Primary applications include ad insertion workflows used by Google Ad Manager, The Trade Desk, FreeWheel, SpotX, and broadcasters such as Fox Corporation and CBS. Other uses encompass regional blackout and syndication control for sports leagues including National Football League, Major League Baseball, National Basketball Association, and events like the Olympic Games managed with rights holders like International Olympic Committee. Live production and remote contribution toolchains from vendors like Grass Valley, EVS Broadcast Equipment, Blackmagic Design, and Ross Video leverage SCTE 35-style signaling for transitions and content switching during events such as the UEFA Champions League and FIFA World Cup. OTT server-side ad insertion in services by HBO Max and targeted advertising platforms from Magnite also rely on the semantic markers defined by the standard.

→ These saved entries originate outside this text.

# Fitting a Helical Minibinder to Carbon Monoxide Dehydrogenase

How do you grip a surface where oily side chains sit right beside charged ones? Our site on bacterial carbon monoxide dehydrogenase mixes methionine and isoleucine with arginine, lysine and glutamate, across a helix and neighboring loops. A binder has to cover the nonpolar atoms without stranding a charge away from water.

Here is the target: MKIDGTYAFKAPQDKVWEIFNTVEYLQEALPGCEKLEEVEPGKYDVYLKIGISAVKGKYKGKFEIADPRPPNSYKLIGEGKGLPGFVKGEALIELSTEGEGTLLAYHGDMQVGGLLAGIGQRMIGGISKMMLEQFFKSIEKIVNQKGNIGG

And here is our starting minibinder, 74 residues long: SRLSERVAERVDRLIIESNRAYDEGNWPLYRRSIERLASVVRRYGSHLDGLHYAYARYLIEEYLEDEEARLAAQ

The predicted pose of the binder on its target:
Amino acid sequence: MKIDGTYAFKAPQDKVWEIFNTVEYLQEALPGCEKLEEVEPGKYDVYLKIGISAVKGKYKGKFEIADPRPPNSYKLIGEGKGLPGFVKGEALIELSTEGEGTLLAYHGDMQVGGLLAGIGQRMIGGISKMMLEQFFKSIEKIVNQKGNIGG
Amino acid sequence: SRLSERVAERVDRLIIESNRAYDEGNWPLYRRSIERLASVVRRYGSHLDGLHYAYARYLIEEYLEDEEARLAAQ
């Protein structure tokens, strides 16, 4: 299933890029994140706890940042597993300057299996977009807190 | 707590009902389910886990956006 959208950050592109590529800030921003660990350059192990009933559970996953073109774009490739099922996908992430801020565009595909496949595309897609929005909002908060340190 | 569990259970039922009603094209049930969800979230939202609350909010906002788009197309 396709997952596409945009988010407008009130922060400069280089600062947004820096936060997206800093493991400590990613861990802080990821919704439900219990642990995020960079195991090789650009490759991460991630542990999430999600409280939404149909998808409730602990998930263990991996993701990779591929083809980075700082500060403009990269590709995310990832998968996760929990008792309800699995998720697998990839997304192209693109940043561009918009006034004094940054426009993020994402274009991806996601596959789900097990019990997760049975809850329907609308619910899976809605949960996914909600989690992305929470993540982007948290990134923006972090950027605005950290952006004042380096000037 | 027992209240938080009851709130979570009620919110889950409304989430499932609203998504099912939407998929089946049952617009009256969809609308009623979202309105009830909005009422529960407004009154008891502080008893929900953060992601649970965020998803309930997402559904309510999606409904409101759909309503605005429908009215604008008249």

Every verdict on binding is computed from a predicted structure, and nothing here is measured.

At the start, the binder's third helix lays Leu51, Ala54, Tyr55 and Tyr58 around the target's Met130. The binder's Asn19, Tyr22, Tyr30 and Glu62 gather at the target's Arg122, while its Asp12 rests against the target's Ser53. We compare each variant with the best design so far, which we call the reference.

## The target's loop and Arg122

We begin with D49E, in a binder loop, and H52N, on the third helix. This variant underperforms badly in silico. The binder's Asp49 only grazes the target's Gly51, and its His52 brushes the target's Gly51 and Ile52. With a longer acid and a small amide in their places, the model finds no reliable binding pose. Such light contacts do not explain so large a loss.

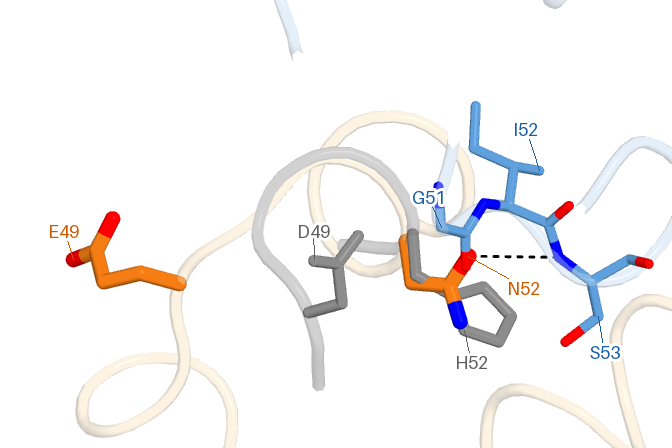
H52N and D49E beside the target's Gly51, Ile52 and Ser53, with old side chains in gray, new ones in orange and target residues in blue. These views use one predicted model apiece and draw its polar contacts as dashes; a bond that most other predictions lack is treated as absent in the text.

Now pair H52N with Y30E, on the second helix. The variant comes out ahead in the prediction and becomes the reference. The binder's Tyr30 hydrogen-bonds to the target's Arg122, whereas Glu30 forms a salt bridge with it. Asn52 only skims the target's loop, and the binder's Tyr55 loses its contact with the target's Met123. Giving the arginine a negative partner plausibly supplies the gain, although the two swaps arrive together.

Engineers implement SCTE 35 support in encoders and packagers from Elemental Technologies, Haivision, Telestream, and MainConcept. Testing and monitoring tools are provided by firms like Tektronix, Viavi Solutions, Leostream, and open-source projects hosted within communities such as GitHub and developer ecosystems like Stack Overflow. Commercial solutions integrate with ad decision servers from AppNexus, Mediaocean, and broadcast automation systems from Harris Corporation and Imagine Communications. Certification and interoperability testing events involve consortia including CableLabs and vendor interoperability forums attended by Sony, Panasonic, and LG Electronics.
SCTE 35 interoperates with complementary standards and organizations such as SCTE, ATSC, DVB Project, ISO/IEC, IETF, W3C, and regional regulators like CRTC and ACMA. It is commonly mapped to metadata in SCTE 104 pipelines and integrated with ad signaling frameworks like IAB Tech Lab specifications, CTA standards, and advertising orchestration solutions from Nielsen and Comscore. Interoperability initiatives involve collaboration between hardware manufacturers like Intel Corporation, AMD, and Qualcomm, cloud service integrators such as Akamai, Fastly, and standards bodies including IEEE to ensure consistent behavior across broadcast, cable, and streaming delivery chains.